What Is Ethical AI?
Ethical AI is the development and use of artificial intelligence systems in a way that considers and prioritises ethical principles. The ethics of AI can also be concerned with the moral behaviour of humans as they design, make, use and treat AI systems.
AI is a constantly evolving field, and as such, several important ethical considerations must be made, keeping future developments in mind to serve as guide rails for AI development.
According to a 2020 research paper, ethical AI considerations have converged globally around five principles (transparency, justice and fairness, non-maleficence, responsibility and privacy).
What Is Bias In AI?
The most significant ethical consideration with any AI system is the bias it inherits, either from the system’s developers or from the data it trains on. Since all data produced by humans carries the risk of biases, it becomes inevitable for AI systems to acquire biases.
AI systems can acquire five types of biases:
- Algorithmic bias: This arises from the inherent assumptions and limitations programmed into the algorithm itself. For example, an algorithm trained on biased data may perpetuate that bias in its future predictions, unfairly disadvantaging certain groups.
- Data bias: This occurs when the data used to train an AI system is incomplete, unrepresentative or inaccurate. For instance, an AI facial recognition system trained primarily on images of white men may struggle to accurately identify the faces of women or people of colour.
- Confirmation bias: This happens when an AI system is designed to reinforce existing beliefs or expectations. For example, a news recommendation algorithm that prioritises articles confirming users’ existing political views can create echo chambers.
- Stereotyping bias: This occurs when an AI system makes generalisations about individuals or groups based on their perceived characteristics, often perpetuating harmful stereotypes. For example, a language translation tool that consistently translates gender-neutral terms into masculine pronouns may reinforce gender stereotypes.
- Exclusion bias: This arises when certain groups or individuals are entirely excluded from the data used to train an AI system, leading to their needs and perspectives being overlooked. For example, an AI healthcare system trained primarily on data from wealthy countries may not be effective in providing care for people in developing countries.
How Can AI Systems Be Used For Spreading Misinformation?
Unfortunately, as AI systems, especially generative AI systems, come closer to creating humanlike responses and art, malicious actors have come to misuse these systems.
One of the recent examples of this has been the rise of deepfakes across the globe. In India, the deepfakes started by targeting popular celebrities, with politicians and other important people across various circles being targeted as well.
Further, GenAI tools like ChatGPT have also allowed frauds to become much more sophisticated. For instance, while phishing emails tend to have a telltale sign of being rife with grammatical errors, a bad actor using ChatGPT can generate a more convincing ‘hook’ for unsuspecting people to be trapped.
What Are The Legal Issues With AI-Based Tools?
While AI systems are making humans more productive for each hour they spend, several complex legal issues remain unaddressed.
From questions around intellectual property (IP) ownership and violations to accountability, bias and privacy, there is a large grey area around the legal implications of AI systems being used.
How Can Ethical AI Systems Be Developed?
Developing AI systems requires a multifaceted approach that considers various principles and practices throughout the AI life cycle, from concept to deployment and beyond.
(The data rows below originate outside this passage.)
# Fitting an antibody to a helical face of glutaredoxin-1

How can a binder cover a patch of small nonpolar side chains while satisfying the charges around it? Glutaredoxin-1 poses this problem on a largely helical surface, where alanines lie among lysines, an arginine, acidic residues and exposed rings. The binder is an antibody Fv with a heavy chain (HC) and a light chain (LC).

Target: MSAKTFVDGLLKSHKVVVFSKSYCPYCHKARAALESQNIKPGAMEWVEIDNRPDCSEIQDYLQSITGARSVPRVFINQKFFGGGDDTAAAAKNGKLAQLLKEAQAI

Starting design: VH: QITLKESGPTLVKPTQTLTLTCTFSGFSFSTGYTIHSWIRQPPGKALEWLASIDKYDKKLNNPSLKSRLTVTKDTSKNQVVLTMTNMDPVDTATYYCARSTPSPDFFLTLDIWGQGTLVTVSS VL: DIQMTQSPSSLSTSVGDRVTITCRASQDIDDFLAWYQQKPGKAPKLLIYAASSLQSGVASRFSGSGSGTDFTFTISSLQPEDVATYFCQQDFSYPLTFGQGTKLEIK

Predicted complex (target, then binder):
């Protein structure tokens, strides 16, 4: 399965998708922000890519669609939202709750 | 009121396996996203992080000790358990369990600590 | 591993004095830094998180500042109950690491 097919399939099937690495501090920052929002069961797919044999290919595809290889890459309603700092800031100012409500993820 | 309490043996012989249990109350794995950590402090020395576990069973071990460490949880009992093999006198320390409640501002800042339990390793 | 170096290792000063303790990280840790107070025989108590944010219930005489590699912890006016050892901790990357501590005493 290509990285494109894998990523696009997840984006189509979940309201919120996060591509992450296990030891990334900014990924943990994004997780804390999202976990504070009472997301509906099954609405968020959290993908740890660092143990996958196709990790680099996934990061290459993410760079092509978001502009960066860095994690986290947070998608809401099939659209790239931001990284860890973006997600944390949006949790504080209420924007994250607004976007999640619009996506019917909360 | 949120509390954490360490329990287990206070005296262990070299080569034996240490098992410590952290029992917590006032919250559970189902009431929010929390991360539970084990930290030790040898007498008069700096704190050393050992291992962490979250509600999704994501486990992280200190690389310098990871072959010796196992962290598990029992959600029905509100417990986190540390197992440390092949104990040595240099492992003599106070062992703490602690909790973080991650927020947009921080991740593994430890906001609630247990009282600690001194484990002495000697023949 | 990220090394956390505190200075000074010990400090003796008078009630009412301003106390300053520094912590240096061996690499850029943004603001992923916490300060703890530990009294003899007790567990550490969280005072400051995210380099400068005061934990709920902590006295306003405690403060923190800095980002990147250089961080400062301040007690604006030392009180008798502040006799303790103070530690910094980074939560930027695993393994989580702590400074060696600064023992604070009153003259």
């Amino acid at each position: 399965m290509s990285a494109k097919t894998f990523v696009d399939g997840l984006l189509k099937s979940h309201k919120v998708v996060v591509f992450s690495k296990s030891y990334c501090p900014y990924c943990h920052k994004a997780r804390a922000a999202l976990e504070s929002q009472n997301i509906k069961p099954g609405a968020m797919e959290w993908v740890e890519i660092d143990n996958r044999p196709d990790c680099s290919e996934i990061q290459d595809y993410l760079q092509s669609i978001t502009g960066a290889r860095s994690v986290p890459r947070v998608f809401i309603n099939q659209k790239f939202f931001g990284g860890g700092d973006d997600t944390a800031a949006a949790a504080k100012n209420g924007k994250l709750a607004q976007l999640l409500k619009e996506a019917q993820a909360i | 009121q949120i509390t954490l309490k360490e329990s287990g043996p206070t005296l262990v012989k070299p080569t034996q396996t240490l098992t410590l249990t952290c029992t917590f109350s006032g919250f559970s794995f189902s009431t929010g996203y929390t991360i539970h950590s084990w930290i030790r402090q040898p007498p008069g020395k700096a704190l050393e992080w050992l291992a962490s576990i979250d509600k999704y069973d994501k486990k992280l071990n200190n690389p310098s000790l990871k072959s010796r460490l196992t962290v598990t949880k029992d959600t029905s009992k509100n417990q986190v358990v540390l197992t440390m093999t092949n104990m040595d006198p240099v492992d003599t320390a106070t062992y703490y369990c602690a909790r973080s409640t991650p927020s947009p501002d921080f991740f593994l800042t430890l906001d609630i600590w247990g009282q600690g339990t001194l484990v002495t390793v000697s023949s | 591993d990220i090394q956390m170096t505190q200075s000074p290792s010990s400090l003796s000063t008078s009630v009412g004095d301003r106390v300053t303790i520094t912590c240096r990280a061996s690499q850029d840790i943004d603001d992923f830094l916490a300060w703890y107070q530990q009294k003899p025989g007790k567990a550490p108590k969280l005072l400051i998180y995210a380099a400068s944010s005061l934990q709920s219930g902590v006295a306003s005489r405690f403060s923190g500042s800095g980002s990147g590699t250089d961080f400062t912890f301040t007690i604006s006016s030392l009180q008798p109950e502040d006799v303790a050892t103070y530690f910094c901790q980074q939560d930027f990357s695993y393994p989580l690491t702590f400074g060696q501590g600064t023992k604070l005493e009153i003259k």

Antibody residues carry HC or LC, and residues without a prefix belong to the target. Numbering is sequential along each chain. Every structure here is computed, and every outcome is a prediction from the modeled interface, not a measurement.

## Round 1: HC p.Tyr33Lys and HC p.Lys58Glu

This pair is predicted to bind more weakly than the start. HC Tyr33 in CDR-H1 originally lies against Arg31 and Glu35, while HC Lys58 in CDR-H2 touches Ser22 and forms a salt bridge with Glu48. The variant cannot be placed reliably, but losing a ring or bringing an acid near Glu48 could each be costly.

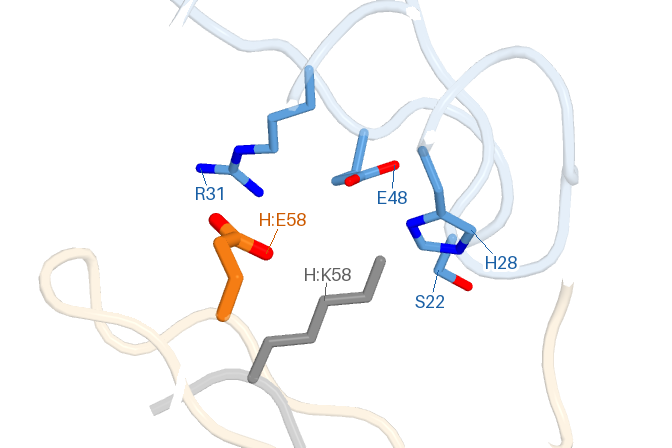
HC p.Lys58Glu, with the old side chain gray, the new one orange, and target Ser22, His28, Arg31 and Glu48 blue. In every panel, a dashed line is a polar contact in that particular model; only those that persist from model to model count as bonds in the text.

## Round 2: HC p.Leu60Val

Here are some of the steps that can be followed while developing an AI system:
- Establish A Strong Ethical Framework: Aligning the development of an AI system with a strong ethical framework allows the system to stay away from biases and makes the system more robust against misuse.
- Implement Fairness & Non-Discrimination: Training AI models with diverse data representing a wide range of sources allows AI models to steer clear of most biases.
- Prioritising Transparency & Explainability: Providing clear details on how AI systems work and arrive at that decision will allow users to understand the reasoning behind solutions the system comes up with.
- Design For Accountability & Responsibility: It is important to define who is responsible for different aspects of the AI lifecycle, ensuring there are clear avenues for redress in case of issues.